I'm presuming if the elder son is abusive then it would be SS that needs involving. But if I were you I'd think twice before making yourself too available to this family. It sounds quite distressing and to be quite frank it's only them that can sort it out with help.
Don't block her or anything but try and keep a healthy distance.

FTMaz · 15/07/2024 18:46

Hi
thanks for the advice but I don’t agree with not getting involved. It’s all too easy to keep to yourself and ignore those who need support, I am community minded person, I’m not worried about getting involved I know how to keep myself safe.

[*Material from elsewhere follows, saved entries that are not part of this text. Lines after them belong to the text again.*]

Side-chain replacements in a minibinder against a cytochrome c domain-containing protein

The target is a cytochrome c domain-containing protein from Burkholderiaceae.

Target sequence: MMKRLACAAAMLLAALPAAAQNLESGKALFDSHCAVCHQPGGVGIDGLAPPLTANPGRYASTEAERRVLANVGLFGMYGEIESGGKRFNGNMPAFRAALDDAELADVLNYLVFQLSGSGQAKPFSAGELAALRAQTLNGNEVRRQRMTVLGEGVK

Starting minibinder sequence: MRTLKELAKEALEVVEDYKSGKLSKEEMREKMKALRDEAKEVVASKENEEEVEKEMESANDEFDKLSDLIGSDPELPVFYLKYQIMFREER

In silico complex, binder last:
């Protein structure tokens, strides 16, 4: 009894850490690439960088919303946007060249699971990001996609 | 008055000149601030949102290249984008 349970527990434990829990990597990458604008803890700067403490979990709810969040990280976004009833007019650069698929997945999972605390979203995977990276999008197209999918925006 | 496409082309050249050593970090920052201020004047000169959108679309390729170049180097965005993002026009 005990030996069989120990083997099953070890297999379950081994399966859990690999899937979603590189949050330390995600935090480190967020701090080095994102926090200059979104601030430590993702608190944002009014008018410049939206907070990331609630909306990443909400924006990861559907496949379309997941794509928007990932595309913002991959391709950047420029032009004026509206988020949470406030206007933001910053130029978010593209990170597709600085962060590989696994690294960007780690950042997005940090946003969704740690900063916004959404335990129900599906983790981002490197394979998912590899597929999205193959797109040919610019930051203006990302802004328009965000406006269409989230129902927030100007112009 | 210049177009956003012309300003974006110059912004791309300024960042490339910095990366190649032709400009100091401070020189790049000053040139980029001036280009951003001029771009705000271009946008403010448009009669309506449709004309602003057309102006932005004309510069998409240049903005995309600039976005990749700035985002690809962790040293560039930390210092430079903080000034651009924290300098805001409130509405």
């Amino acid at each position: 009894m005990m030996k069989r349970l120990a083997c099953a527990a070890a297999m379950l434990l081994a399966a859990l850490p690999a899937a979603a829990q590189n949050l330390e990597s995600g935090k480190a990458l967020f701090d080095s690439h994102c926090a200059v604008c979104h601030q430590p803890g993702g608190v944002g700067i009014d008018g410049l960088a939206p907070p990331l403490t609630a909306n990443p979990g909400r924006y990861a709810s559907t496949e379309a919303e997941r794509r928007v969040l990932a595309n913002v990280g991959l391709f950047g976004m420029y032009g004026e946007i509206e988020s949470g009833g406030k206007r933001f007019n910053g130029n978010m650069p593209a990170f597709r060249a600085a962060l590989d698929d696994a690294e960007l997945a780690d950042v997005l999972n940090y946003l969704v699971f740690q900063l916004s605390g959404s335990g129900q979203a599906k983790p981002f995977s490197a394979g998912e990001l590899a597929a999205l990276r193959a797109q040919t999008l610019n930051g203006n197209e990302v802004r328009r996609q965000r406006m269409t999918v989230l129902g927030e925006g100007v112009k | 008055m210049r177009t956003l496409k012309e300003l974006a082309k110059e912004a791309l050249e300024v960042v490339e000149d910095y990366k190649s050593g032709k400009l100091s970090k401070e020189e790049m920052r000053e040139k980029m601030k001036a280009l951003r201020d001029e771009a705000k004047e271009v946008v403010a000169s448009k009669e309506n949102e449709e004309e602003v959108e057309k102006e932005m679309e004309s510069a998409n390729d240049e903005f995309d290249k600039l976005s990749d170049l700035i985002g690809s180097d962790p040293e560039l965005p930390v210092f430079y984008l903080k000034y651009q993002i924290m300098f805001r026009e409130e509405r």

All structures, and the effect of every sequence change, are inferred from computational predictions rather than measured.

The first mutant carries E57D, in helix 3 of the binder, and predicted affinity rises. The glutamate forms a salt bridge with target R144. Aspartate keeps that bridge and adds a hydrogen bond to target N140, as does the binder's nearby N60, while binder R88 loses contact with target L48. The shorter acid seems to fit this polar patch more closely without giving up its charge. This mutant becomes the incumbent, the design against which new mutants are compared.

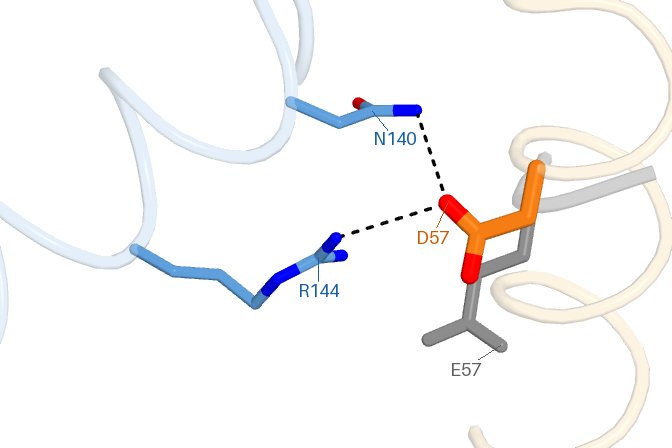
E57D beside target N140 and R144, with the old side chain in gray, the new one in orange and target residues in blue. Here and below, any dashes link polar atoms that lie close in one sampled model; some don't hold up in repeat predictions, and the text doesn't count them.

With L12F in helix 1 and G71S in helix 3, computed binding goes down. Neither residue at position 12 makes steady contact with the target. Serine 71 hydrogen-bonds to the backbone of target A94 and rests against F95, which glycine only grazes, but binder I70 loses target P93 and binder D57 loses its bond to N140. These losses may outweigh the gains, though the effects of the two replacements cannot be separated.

in reluctant to inform services as it stands. Having worked in SS myself I know the threshold for their involvement and at best it would meet early help intervention which is voluntary.

OP posts:
purplecorkheart · 15/07/2024 19:04

You cannot have the older son in your home. You have no idea what this issues this child has. You mention that you were in your child's nursery. You need to protect your own child. This family needs help and support. Social services need to be informed. The fact that you state that you have worked with Social Service but also comment about the Dad being ex Military so question what is happening shows that you need to remove yourself.

FTMaz · 15/07/2024 19:15

purplecorkheart · 15/07/2024 19:04

You cannot have the older son in your home. You have no idea what this issues this child has. You mention that you were in your child's nursery. You need to protect your own child. This family needs help and support. Social services need to be informed. The fact that you state that you have worked with Social Service but also comment about the Dad being ex Military so question what is happening shows that you need to remove yourself.

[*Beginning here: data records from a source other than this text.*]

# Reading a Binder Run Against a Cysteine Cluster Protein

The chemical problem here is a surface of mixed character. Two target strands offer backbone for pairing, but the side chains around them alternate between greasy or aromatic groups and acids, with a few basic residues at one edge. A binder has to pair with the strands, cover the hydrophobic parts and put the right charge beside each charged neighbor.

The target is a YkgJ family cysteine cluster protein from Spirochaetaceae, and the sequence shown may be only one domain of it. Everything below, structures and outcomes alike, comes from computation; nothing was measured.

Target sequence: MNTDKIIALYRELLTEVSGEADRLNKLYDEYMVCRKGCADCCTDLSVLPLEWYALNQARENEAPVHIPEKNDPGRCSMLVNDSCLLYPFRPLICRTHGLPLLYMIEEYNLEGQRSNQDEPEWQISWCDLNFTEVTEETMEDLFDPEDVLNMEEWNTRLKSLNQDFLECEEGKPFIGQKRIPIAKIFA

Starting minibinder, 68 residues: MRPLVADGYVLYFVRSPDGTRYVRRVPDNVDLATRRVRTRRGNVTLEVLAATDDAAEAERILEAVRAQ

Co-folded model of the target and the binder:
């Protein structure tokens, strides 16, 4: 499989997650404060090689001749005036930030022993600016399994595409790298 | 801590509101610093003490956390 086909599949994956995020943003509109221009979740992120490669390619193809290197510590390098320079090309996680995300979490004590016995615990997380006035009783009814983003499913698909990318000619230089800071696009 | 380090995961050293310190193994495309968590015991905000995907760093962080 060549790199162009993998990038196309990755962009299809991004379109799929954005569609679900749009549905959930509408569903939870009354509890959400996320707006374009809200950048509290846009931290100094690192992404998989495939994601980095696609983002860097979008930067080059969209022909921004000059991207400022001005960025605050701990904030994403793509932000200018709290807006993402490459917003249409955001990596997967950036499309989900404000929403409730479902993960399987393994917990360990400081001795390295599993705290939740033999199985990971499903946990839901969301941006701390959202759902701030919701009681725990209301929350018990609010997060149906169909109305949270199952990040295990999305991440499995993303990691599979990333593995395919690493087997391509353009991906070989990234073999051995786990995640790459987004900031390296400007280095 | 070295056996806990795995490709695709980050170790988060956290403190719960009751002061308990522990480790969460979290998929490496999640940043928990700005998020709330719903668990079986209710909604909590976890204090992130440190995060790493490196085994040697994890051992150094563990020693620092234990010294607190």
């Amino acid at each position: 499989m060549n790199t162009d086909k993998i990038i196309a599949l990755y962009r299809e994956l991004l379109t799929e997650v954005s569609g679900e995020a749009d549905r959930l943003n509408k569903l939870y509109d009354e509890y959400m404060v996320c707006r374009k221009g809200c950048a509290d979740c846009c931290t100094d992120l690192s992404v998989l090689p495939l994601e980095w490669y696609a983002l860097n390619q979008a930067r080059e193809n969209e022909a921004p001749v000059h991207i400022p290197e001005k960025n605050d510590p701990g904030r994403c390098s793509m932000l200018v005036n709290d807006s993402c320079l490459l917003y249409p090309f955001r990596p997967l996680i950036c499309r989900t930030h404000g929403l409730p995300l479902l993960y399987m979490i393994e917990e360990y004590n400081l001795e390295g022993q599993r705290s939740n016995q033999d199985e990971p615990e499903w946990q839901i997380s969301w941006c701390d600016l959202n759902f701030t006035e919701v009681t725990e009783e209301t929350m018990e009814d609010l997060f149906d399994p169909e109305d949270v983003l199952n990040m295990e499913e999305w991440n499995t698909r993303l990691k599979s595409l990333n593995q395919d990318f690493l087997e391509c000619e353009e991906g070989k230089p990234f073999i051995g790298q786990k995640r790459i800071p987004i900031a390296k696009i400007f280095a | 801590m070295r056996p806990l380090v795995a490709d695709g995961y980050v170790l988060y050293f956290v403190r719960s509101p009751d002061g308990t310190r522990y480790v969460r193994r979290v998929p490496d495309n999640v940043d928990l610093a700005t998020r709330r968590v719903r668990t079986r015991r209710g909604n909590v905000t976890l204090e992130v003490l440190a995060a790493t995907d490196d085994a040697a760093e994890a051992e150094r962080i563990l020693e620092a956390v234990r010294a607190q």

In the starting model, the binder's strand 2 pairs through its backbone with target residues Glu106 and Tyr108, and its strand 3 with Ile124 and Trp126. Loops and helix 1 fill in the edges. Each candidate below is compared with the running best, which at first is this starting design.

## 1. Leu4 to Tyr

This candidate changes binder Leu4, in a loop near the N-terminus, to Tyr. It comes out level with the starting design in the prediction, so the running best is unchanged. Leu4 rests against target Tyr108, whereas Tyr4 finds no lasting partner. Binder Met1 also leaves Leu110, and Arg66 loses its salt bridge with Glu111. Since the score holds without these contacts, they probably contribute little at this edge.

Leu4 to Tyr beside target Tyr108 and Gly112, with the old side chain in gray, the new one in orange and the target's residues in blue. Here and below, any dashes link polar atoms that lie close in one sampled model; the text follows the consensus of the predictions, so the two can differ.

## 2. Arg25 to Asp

I have no idea what you mean by this. I agree the older son shouldn't be in my home.

OP posts:
MissMoneyFairy · 15/07/2024 20:33

You did say you'd take the older son, where would you take him,

AzureAnt · 15/07/2024 20:38

Why the hell would you offer to take a violent teenager into your home,? Are you mad?
Why isn't this youths father dealing with his behaviour?

FailBetter · 15/07/2024 20:52

Well, I think you sound bloody awesome and I'd be grateful to have you as a neighbour.

Sometimes it's nice just to have a safe space or place to calm.

I work in education. You've done safeguarding.
Sometimes a teenager just needs a change of surroundings to vent.
They'll act out at home with the person they're closest to (does not mean any dv or threats of violence is mitigated obvs) but can act very differently with a stranger/professional.

I'd have the Brew tomorrow and just listen and let her pour her heart out.
Open door policy for the 10 year old.
Signpost any help for the 17 year old - referrals will take forever but some LAs might have art therapy or anger management courses.

PennyApril54 · 09/01/2025 16:55

I think it's good to offer the support that she can come to you for a chat etc but I don't think you should offer to have the older boy .. he much older and I doubt he'd come over to yours on his mum's instruction anyway but this is too involved, could be dangerous for you and just seems an unnecessary step. I think offering friendship to mum is the best you can do. How much she tells her husband etc is up to her and I don't think you should involve yourself in this part further either .
Nice of you to support her though, well done. I'm sure it was reassuring for younger boy to have you there too, quite frightening for him.